Kuhfladen mit Innenleben
Heinrich kennt die Gegend wie seine Westentasche. Er
berichtet Kurzweiliges vom Leben der Bauern im Sauerland
und vom Fremdenverkehr. Ohne ihn würden wir manch
Sehenswertes am Wegrand nicht entdecken. Wie beispiels
weise das Innenleben der Kuhfladen auf der nächsten Weide.
Heinrich fordert uns auf, ein
Stöckchen zur Hand zu
nehmen und in den Fladen
herumzustochern. Sie sind, so
Heinrich, nämlich durchaus
eine Betrachtung wert. Kaum
hat man die angetrocknete
oder noch weiche Oberfläche
durchbohrt, kommt pulsierendes
Leben zum Vorschein. Direkt
nach der Landung im Gras
eilen nämlich verschiedene
Fliegen und Käfer wie der
Gemeine Dungkugelkäfer und
der Gemeine Dungkäfer zur Eiablage auf dem feuchten
Klecks herbei. Ihre Larven entwickeln sich rasch. In einer
zweiten Phase stellen sich auf dem bereits von Fraß- und
Kotgängen durchzogenen, noch feuchten Kuhfladen andere
Fliegen ein, darunter die goldgelb behaarte Mistfliege
(Scopeuma stercoraria). Der außen nun harte, im Inneren
aber noch feuchte und mit Gängen durchzogene Fladen,
entwickelt Pilze wie den Körnigen Rinderdungbecherling,
der aussieht wie gelbe Perlen, sowie Hefen und Bakterien,
die ihn weiter abbauen. Er verkrümelt schließlich, Gras
wächst durch, Milben, Hundertfüßler und Regenwürmer
leben im Unterboden. Die Überreste werden von Vögeln bei
der Nahrungssuche zerhackt oder von Mistkäfern vergraben.

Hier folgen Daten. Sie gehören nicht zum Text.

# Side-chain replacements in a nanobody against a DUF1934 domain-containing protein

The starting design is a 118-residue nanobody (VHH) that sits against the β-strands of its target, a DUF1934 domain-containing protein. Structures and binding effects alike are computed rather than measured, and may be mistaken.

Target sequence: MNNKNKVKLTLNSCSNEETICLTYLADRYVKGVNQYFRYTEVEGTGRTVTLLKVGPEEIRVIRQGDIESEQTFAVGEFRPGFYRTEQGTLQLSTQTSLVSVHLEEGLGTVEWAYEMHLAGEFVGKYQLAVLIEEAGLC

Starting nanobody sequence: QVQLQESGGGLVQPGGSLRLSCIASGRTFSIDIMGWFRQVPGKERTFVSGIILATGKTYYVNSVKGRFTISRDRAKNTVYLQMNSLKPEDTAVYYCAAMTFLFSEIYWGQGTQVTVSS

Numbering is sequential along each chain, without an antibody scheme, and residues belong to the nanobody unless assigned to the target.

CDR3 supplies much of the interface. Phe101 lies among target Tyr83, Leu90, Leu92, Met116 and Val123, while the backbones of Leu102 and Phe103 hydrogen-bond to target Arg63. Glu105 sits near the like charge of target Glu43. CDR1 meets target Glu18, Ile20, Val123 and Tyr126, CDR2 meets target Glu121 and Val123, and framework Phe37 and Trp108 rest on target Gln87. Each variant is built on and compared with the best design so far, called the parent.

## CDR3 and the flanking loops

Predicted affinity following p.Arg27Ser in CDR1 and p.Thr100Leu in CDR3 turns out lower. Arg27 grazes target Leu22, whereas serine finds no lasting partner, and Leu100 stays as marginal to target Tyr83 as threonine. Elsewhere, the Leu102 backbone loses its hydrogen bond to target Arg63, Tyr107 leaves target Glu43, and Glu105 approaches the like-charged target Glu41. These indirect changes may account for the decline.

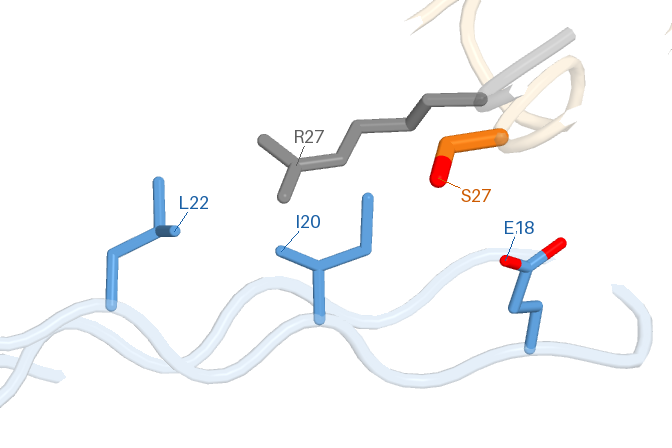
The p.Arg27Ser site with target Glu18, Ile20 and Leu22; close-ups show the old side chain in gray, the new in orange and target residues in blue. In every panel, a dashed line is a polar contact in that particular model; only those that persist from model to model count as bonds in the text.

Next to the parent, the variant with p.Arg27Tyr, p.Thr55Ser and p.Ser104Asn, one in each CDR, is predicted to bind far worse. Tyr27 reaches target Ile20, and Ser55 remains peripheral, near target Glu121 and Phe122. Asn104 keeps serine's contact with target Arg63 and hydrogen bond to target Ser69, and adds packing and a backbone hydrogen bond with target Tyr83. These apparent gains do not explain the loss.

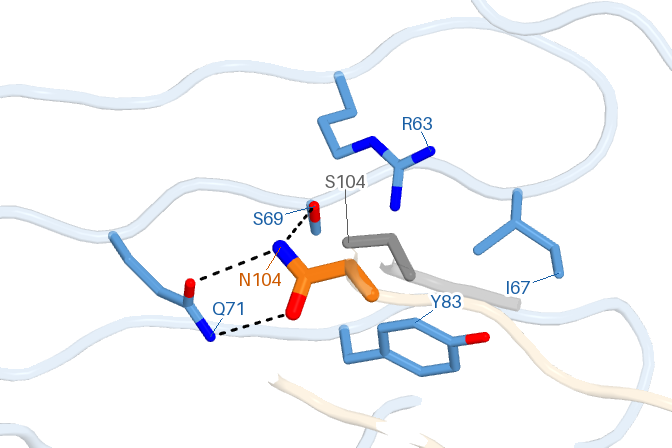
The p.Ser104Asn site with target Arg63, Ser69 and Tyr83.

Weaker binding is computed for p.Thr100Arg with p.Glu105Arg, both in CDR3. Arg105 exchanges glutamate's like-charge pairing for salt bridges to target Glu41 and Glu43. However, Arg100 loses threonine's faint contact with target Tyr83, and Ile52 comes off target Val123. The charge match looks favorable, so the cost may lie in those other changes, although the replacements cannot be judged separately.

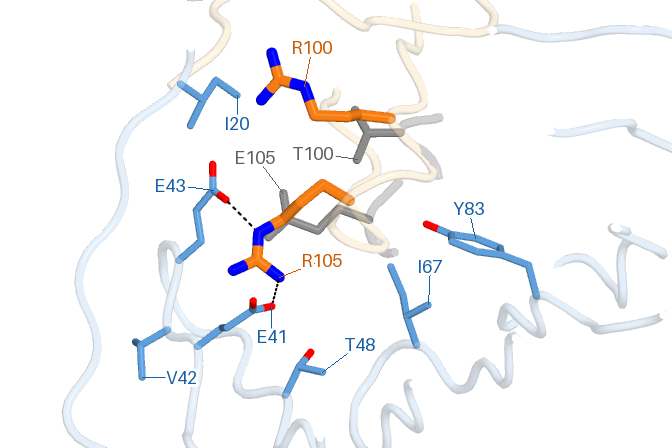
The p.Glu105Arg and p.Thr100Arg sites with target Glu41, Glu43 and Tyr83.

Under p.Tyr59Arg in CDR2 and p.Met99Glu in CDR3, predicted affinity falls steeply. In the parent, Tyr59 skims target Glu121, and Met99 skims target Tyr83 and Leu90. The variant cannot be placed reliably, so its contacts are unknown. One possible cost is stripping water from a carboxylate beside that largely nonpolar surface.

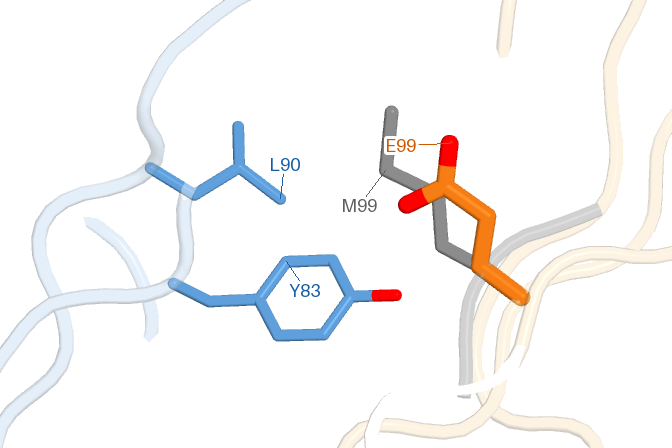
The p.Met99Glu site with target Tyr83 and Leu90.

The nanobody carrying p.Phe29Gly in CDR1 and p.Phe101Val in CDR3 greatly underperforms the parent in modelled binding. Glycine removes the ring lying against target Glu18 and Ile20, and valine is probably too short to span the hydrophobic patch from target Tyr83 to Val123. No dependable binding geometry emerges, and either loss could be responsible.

Nachdem wir uns den Exkrementen der Rinder zu Genüge
zugewendet haben, geht es weiter. Am späten Nachmittag
kommen wir erschöpft und zufrieden am Ziel an. Ein Bus
wartet, um uns nach Olsberg zu bringen, einem kleinen
Städtchen des östlichen Hochsauerlands im Tal der Ruhr
zwischen dem Naturpark Arnsberger Wald im Nordwesten
und dem Naturpark Diemelsee im Osten. Wir übernachten
in einem urigen Dorfhotel in karierter Bettwäsche, von wo
aus am nächsten Morgen eine weitere Wandertour beginnt.